The Benton session proved to be the exception, however, as Bacharach and David scored numerous hits in addition to their Warwick gold mine, including Jackie DeShannon (“What the World Needs Now”), the Fifth Dimension (“One Less Bell to Answer”), Tom Jones (“What’s New, Pussycat?”), Dusty Springfield (“The Look of Love”) and B.J. Thomas (“Raindrops Keep Fallin’ On My Head”), a tune which earned Bacharach a pair of Oscars (Best Score and Best Theme Song) as well as a Grammy for best score. Bacharach also began releasing a series of albums under his own name, but they were never nearly as popular as when other artists performed his songs.
A divorce from Dickinson, and various lawsuits among Bacharach, David and Warwick slowed him down in the 1970s, but a professional and personal collaboration with lyricist Carol Bayer Sager resulted in another Oscar for him in 1981 for Christopher Cross’ “Arthur’s Theme (The Best That You Can Do),” from the film Arthur, and marked the beginning of another fruitful period of creativity throughout the decade. Bacharach reconciled and reunited with David and Warwick in 1993 for the song “Sunny Weather Lover” from Warwick’s Friends Can Be Lovers album.
A new generation of musicians and fans began to realize the timeless quality of his songs, with artists as diverse as REM, The White Stripes and Faith No More paying homage to Bacharach by covering him. The tributes went a step farther when he recorded an entire album with Elvis Costello in 1998 – Painted From Memory – which resulted in a mini-tour and another Grammy. It also didn’t hurt that he appeared in cameo roles in all three Austin Powers films.
In 2005, at age 77, with the help of relative youngsters like Costello, Dr. Dre and Rufus Wainwright, Bacharach released At This Time, his first solo album in 26 years, and the first time he wrote his own lyrics to accompany his melodies. Two years later, a personal tragedy struck when his daughter with Dickinson, Nikki, committed suicide at age 40.

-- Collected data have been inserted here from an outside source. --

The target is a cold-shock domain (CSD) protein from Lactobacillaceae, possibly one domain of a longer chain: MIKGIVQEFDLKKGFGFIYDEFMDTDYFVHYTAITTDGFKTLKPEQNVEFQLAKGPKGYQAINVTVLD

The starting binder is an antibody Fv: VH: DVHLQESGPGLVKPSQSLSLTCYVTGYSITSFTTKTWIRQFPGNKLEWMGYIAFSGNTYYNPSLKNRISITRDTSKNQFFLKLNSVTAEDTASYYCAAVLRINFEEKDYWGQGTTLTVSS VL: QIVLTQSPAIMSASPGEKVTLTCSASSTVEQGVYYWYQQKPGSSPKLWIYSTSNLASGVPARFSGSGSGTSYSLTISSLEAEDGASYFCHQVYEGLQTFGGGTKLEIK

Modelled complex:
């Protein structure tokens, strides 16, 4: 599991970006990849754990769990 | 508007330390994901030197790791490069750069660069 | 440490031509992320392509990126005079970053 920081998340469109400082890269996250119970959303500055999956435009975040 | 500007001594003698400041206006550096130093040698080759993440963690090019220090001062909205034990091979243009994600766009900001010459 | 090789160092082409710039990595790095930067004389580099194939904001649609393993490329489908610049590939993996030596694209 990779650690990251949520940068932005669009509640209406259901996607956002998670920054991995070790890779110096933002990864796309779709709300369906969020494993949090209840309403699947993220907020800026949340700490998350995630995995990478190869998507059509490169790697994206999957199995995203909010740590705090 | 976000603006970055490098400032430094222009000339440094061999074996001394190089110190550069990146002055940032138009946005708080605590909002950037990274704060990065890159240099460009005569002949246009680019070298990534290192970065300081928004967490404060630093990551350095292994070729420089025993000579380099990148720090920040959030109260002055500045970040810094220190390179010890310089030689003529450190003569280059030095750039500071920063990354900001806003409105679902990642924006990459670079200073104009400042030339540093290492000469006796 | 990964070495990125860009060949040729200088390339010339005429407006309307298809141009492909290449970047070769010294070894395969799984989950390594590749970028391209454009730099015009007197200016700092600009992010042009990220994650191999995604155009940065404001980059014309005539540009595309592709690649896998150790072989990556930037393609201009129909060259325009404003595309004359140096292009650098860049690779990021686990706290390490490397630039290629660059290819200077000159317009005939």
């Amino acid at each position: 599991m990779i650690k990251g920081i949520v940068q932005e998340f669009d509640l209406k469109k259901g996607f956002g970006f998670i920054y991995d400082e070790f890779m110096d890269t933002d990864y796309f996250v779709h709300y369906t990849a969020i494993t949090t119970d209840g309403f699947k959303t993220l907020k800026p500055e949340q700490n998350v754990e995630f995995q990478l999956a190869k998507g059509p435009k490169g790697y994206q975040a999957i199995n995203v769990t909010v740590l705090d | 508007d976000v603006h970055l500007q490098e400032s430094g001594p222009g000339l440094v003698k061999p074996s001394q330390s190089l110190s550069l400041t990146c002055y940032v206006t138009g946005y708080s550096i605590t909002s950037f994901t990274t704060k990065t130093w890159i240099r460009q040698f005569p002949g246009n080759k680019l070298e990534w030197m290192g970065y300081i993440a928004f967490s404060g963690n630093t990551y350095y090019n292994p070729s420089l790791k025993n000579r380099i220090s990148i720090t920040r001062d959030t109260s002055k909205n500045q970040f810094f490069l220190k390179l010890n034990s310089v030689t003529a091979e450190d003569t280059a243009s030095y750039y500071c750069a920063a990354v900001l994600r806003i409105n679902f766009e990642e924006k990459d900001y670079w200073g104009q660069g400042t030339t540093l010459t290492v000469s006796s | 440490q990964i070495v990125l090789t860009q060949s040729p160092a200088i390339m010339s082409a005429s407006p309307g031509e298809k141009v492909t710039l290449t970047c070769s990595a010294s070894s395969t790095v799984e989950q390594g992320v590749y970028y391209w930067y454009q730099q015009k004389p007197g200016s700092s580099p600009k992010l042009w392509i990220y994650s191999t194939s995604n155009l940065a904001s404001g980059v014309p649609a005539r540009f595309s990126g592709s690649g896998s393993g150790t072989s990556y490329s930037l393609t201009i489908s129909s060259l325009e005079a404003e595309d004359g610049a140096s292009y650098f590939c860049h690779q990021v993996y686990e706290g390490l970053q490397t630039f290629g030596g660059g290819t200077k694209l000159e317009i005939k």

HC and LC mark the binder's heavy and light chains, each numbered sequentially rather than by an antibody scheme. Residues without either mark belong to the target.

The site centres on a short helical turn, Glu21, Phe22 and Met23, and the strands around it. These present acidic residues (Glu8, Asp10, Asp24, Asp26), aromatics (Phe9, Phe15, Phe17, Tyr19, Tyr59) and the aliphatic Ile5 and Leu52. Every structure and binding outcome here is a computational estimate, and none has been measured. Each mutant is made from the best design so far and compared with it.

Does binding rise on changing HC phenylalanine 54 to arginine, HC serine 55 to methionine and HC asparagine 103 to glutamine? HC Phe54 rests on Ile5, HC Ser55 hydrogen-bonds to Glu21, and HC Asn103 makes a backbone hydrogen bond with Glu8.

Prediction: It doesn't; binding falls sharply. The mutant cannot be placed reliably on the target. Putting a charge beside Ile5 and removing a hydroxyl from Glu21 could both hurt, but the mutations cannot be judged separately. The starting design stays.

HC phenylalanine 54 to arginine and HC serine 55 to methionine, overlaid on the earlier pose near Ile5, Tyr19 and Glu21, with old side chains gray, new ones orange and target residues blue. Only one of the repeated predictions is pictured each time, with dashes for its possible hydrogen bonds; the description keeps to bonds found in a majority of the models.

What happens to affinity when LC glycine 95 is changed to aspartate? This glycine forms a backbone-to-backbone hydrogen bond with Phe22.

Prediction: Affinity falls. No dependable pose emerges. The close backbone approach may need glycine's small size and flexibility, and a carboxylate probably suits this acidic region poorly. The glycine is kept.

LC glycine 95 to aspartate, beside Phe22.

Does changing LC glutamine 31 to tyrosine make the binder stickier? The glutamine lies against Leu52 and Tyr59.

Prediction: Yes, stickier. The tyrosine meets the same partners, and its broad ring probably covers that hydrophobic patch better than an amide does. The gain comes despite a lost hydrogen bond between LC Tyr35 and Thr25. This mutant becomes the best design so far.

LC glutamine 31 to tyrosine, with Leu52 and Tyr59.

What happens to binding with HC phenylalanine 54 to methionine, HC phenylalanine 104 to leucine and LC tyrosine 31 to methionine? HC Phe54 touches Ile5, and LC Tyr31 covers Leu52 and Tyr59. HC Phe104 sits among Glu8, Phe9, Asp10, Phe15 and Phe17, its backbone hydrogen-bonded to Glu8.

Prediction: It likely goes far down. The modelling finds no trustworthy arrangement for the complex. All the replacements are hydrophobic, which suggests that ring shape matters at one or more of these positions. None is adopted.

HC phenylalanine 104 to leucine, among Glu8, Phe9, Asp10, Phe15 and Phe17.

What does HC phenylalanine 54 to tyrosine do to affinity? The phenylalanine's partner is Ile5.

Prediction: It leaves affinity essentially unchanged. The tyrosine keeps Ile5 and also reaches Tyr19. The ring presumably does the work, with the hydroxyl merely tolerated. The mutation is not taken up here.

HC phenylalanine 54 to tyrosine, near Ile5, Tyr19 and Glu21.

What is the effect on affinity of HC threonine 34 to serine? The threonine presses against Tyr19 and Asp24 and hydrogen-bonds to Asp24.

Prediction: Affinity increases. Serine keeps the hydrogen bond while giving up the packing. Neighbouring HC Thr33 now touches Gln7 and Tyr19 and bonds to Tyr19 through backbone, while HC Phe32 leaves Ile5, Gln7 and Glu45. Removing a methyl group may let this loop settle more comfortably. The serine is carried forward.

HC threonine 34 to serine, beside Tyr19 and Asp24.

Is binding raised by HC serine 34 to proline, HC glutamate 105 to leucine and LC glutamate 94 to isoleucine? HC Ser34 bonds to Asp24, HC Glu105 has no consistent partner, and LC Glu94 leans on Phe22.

Despite – or because of – the grief he suffered due to her death, which he recounted extensively in his book, Bacharach has continued to return to music for solace. And his upcoming orchestra tour is a new chapter in the six-decade story he can’t stop writing.
Looking at today’s musical landscape, Bacharach said he wouldn’t want to be a songwriter starting out in the business.

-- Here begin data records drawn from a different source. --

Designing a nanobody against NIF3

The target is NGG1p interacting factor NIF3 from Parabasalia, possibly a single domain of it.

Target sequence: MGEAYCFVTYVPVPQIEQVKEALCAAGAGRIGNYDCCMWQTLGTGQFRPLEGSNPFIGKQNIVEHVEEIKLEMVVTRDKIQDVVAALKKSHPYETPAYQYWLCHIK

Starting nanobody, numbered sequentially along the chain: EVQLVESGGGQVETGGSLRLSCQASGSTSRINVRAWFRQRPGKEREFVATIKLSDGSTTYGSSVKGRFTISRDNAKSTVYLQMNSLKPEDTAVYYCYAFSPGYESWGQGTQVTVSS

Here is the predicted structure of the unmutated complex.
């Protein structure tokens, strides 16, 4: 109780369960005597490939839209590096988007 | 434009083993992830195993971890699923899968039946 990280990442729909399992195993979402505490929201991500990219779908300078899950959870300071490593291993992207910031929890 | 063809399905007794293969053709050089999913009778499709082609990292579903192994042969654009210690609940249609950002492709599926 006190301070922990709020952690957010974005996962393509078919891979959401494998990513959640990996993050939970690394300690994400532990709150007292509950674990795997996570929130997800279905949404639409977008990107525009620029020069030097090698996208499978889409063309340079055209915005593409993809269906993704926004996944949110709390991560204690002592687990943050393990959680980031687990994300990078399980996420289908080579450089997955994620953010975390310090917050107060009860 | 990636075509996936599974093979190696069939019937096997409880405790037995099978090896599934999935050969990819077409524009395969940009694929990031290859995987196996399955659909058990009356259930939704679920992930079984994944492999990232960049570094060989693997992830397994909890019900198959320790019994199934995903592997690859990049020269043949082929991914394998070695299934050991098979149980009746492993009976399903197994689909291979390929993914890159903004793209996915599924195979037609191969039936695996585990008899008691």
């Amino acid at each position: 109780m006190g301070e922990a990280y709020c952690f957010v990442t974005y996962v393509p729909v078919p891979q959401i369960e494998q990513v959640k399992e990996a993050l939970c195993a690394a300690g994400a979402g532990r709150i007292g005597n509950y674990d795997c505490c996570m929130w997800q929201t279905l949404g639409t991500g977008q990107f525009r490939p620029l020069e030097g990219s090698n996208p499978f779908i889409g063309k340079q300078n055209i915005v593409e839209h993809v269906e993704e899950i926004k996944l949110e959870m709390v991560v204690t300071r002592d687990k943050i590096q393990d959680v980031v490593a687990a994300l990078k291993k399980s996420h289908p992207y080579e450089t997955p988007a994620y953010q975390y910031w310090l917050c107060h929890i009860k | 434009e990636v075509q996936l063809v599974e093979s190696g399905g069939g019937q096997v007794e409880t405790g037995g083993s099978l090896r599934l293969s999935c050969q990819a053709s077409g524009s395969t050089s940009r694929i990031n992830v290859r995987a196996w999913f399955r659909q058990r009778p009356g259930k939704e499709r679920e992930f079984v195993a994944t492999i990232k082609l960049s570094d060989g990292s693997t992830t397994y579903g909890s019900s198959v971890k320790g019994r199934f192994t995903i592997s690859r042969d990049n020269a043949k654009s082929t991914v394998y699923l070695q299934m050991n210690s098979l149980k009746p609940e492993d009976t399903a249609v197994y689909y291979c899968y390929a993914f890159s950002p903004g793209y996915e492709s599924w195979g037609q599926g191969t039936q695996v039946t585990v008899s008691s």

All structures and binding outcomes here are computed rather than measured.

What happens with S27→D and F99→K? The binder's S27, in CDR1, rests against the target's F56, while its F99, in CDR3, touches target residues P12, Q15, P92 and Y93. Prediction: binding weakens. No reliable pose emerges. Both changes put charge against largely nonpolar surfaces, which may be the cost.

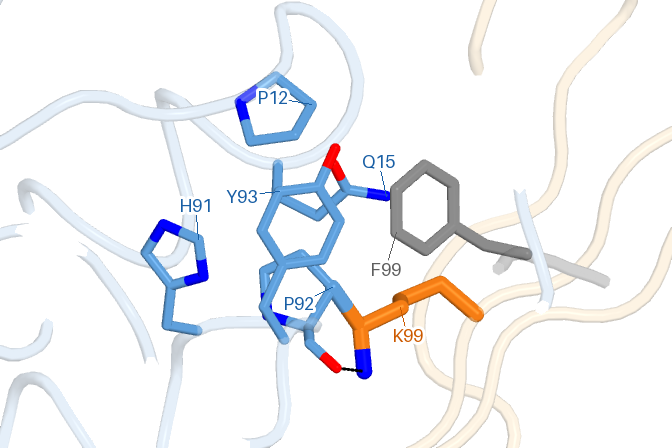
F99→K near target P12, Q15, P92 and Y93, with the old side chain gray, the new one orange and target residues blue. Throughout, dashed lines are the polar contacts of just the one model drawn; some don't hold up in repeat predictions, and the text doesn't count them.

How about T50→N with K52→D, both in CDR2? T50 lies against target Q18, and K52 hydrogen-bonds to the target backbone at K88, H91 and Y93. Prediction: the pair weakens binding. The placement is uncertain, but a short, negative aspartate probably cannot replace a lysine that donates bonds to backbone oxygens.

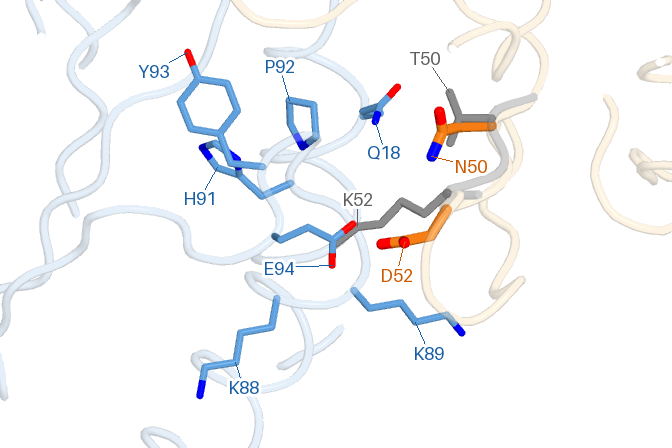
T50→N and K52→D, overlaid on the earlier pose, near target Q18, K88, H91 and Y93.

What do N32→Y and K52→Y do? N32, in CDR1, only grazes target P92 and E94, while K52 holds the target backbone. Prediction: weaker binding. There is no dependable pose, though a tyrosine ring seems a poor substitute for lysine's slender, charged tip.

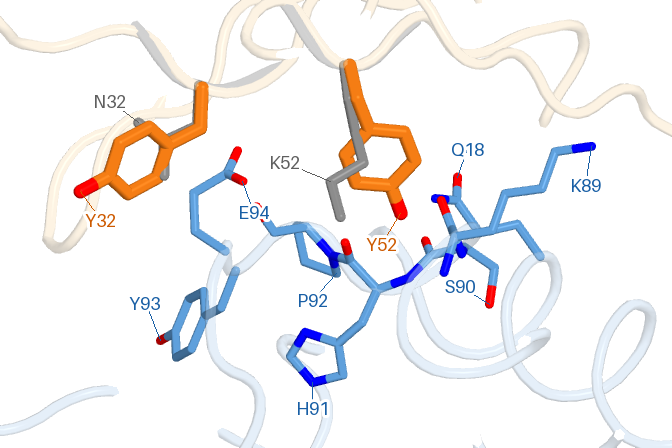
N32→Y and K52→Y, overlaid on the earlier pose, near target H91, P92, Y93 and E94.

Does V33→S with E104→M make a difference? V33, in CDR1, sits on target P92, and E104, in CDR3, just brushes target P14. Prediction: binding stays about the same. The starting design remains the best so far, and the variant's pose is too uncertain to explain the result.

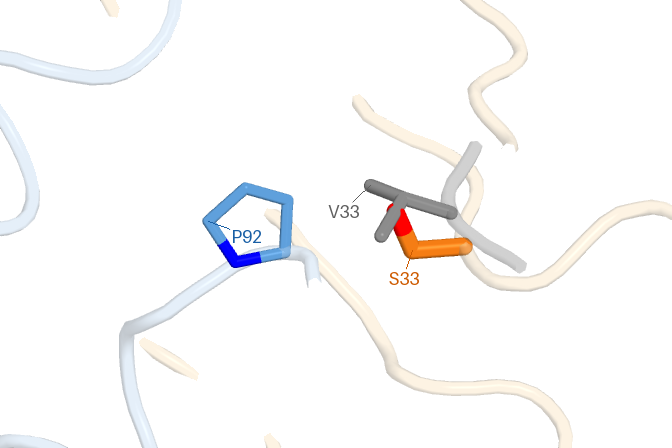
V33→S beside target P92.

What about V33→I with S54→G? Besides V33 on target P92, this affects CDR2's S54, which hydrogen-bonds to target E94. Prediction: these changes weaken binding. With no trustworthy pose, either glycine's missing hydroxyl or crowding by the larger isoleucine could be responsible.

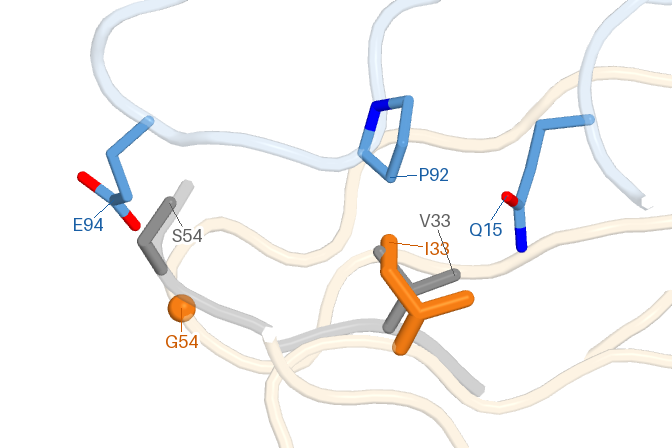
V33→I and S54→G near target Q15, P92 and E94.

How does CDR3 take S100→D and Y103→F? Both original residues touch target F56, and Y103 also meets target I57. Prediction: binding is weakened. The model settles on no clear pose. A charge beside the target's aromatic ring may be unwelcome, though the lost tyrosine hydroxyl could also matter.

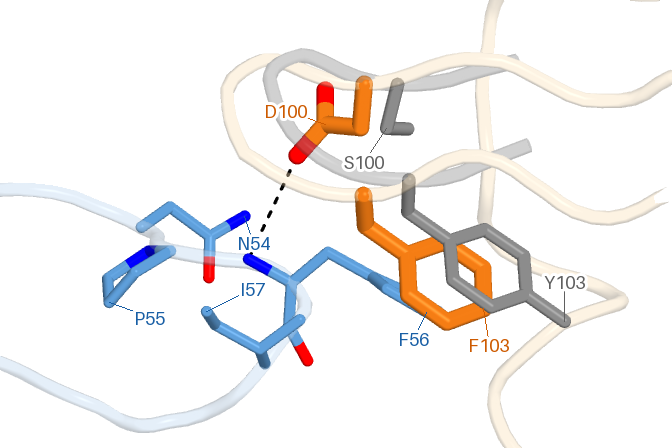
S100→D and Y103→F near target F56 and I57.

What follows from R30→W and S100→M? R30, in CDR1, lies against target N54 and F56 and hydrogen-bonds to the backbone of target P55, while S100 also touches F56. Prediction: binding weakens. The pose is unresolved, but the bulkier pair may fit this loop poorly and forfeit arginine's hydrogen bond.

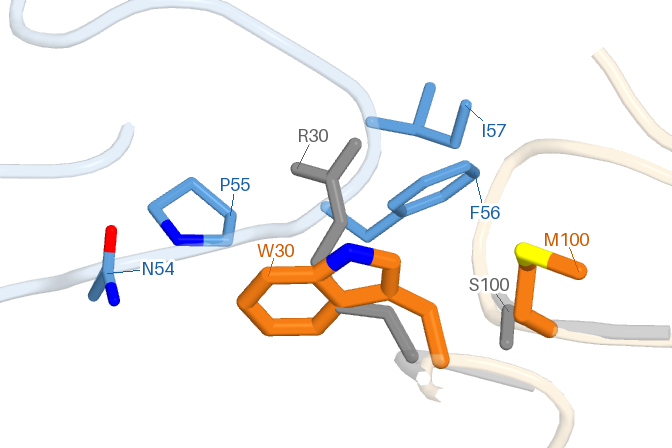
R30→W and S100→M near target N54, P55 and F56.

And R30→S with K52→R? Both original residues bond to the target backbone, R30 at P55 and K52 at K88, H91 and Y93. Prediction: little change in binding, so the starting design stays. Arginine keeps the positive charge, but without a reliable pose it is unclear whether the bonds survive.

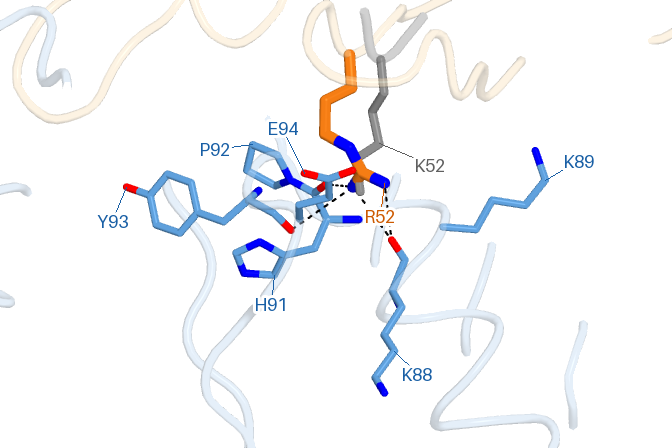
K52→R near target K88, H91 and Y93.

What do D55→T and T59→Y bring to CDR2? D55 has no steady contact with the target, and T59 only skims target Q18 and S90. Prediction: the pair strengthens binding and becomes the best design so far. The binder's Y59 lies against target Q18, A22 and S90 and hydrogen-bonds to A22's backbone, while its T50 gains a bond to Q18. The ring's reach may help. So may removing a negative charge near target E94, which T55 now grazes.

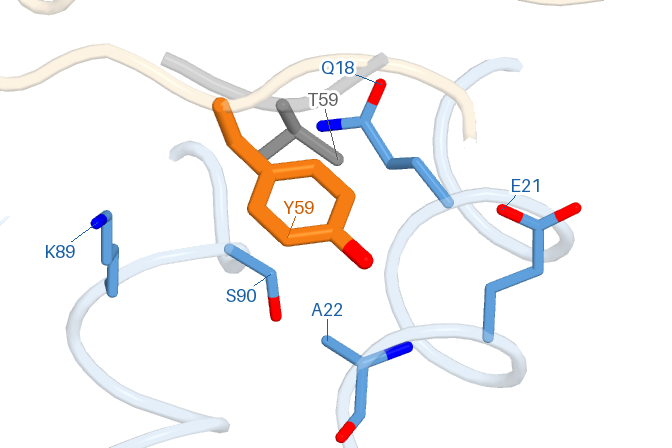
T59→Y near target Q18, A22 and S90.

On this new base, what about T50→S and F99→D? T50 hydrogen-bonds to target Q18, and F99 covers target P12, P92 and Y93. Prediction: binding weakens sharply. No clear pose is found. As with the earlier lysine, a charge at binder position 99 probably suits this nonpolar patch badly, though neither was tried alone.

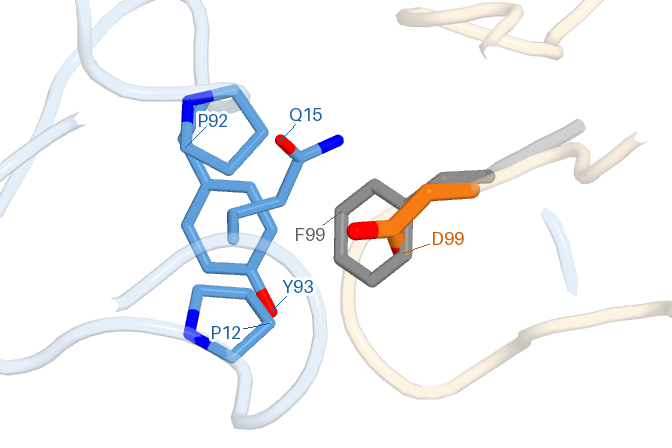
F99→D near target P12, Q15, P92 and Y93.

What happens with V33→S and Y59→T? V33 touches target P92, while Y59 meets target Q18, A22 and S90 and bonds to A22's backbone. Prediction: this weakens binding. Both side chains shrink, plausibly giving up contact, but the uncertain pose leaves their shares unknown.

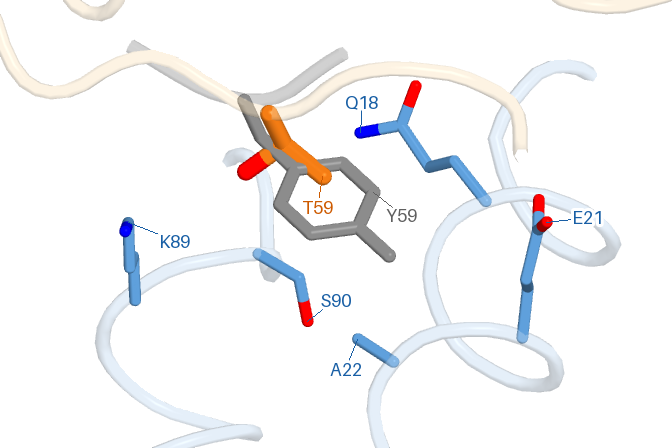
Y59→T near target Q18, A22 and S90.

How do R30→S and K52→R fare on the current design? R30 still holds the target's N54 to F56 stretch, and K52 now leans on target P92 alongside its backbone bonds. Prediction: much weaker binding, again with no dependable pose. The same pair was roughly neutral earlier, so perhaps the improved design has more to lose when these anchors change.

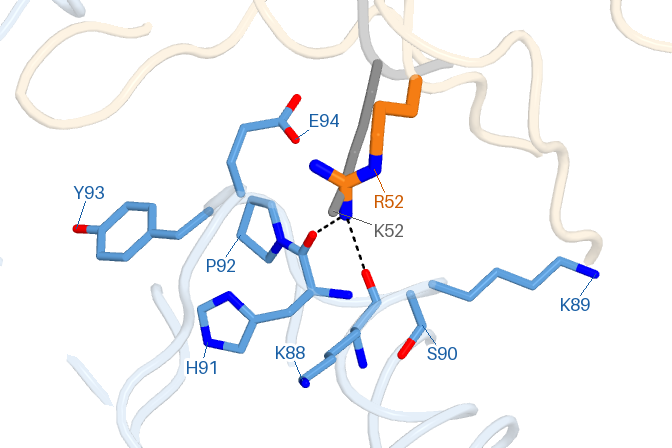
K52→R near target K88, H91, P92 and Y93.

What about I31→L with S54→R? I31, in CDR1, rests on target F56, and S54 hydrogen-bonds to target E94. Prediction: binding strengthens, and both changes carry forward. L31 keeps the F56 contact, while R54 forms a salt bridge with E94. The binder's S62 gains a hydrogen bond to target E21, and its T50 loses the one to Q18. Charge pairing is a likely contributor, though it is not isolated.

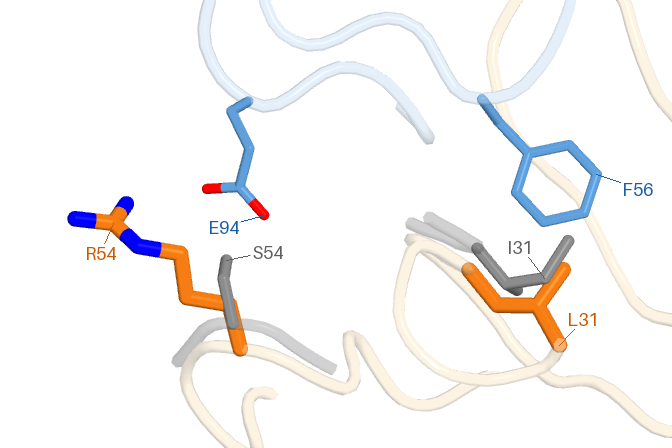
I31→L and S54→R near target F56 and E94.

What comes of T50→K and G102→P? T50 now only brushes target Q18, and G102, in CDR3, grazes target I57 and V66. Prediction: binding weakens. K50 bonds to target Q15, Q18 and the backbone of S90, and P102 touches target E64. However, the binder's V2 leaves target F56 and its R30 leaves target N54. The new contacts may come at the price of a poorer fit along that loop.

“It’s much tougher today, record companies are disappearing and the great singers out there are not apparent. When was the last time you heard something as good as a Gladys Knight record on the radio?” he asked.
“I wouldn’t want to be a young songwriter now, unless maybe I was in Nashville. It seems to be the only pace where a good song is still valued, if you can write country songs. I’m not sure if I can. I guess I could try.”
Is there anyone who doubts he would be great at it? Let them find the way to San Jose themselves.